Still, some of us may become anti-social beings in order to survive in an anti-social world. Shame how lack of empathy can corrupt the human mind, and crush it like a twig. Moving on.
Because it is far easier to disrespect those whom we may see as infantile, than otherwise. It is wrong to judge people by mere impression, by mere emotion. But by doing so, we would only feed the cycle of suffering, by refusing to be reasonable ourselves, and consider the long term. The "long term" that exists beyond our first impressions of someone. The "long term" that dares to question who the person in front of us really is, and what they are capable of, for the good and for the bad.
And if we use ignorance as an excuse, like a child would, we would only feed that cycle of suffering even more. Because the child is naive. The child is ignorant, and might not consider the fact that they should learn from their ignorant mistakes, in order to avoid making them again.
Because he or she who refuses to make the same mistakes again are doomed to repeat them indefinitely. The infantile does not learn. The grown up does.
And this world of rugged individuality is not one that cares much about learning. It is one that cares to feel good and have a good time. Just like a child would. All in the name of niceness and fun. For learning, which is essential for maturity, is far more boring in comparison. That is, even though it is imperative for our survival.
If we succumb to our infantile desires, they will only bring us down with them. Down to humiliation, whining, self-pity, and seeing ourselves as victims and weaklings. All the way to the bottom of the human social hierarchy. That is the merciless world we live in. A world that can easily bring down our self-respect, because it encourages the infantility found in hedonism, naivety, and reluctance to do things that are difficult and/or unpleasing.
And with our own lack of self-respect, the world will not respect us as much as we deserve. Another cruel cycle, played carelessly or without awareness.
See how this world make us wish to grow up, and yet, nurtures a culture that praises infantile traits. Should we ascend this culture, and act outside of its counter-intuitive rationality, we might be able to get the respect we deserve as human beings. Because respect, like love, while elementary, is forever to be gained in this cruel meritocracy of a world.
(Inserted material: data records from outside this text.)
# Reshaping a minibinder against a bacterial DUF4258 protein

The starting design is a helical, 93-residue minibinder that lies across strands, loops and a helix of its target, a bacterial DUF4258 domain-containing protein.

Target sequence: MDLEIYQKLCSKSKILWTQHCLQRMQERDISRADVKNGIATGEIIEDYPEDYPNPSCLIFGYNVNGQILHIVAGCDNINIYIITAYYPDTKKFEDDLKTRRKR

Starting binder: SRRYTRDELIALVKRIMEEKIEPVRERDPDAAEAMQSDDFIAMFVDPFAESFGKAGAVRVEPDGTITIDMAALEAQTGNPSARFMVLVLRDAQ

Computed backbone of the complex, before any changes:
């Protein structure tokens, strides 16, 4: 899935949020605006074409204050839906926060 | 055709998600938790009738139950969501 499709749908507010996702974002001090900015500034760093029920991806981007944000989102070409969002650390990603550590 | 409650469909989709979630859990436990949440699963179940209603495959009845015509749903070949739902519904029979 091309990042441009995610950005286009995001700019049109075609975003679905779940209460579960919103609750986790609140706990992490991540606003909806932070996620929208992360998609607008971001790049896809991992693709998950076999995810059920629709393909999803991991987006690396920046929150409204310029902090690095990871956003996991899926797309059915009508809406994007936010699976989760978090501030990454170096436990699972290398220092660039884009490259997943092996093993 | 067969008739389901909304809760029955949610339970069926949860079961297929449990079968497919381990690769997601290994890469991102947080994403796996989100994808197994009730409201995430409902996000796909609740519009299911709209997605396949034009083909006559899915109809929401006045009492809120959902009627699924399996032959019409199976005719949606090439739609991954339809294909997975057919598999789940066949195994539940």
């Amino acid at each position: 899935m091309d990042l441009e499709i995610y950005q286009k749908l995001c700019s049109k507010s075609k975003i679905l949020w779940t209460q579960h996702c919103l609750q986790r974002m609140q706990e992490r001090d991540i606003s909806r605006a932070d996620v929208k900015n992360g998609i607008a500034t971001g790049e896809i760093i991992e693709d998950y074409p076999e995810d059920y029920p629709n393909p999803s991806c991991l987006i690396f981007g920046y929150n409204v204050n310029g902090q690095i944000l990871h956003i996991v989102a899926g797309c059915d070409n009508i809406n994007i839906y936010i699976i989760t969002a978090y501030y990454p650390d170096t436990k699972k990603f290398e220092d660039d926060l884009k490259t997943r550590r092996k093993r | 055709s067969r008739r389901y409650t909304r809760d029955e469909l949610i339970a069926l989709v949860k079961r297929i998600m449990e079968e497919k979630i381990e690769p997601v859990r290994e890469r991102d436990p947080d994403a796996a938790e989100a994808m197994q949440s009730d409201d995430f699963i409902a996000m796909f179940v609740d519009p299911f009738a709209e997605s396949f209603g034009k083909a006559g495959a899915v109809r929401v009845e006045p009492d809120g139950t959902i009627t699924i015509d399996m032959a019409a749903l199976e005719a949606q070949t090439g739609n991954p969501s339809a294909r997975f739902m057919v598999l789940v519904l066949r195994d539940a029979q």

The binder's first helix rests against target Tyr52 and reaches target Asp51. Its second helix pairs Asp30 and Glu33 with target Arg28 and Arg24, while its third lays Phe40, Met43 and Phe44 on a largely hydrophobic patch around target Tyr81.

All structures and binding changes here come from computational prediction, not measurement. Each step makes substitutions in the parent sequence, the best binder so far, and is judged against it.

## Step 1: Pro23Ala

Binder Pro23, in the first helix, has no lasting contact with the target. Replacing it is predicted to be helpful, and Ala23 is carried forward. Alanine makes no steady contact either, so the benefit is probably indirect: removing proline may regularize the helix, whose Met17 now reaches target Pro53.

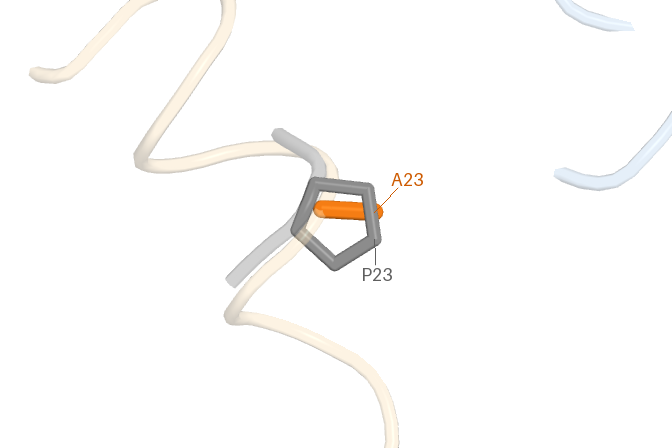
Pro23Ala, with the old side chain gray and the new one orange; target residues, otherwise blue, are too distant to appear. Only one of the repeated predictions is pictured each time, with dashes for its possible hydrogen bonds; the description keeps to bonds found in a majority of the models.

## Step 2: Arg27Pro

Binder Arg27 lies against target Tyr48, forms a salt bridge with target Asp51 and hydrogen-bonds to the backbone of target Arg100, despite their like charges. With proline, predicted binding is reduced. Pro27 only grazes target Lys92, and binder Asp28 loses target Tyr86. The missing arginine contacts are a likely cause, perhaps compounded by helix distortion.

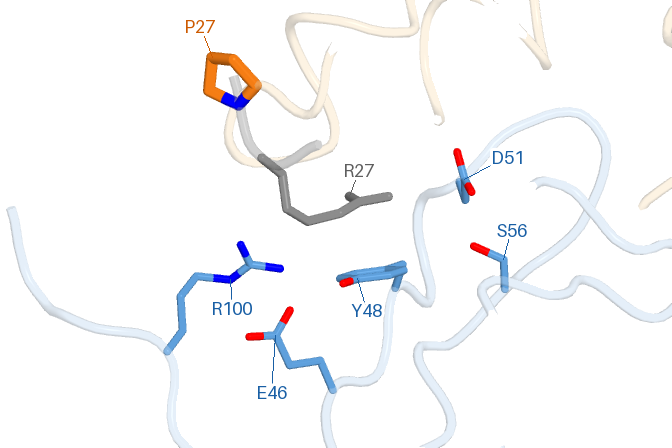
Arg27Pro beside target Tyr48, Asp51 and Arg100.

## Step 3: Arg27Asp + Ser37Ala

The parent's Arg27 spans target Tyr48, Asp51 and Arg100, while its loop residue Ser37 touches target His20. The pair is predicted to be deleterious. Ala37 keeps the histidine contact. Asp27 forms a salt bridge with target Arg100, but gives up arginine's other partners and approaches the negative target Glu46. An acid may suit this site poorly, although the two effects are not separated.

Should you ultimately fail to gain respect from the world, you can easily be left behind in the capitalistic competition over resources. Money, influence, and even followers. Virtual, or otherwise. Because even those who are there to give you services, can easily dismiss you like the human dirt they think you are, should you fail to gain their respect. That is especially true in kakistocracies, where professionalism is compromised in the name of self-interest. That self interest may include the desire to avoid discomfort. And to avoid discomfort, they (professionals) may disrespect you ruthlessly in a kakistokracy.
So, if we want to get the relevance we may believe we deserve, as well as the respect of others, we must eradicate infantility within us. Because acting immaturely can easily make people minimize our worth. And in lives where there is a shortage of love, empathy, or affection, that minimization of worth can also make us depressed, if not suicidal.
We may be in a constant war to prove our relevance in the eyes of those who are unable or unwilling to distinguish rationality from normalcy. But in order to persevere, we must win that war regularly. Because otherwise, why would we want to live if we are treated like dirt? Why would we want to live, if we are not as loved, and remain in a lonely corner, despite what we can give to this world?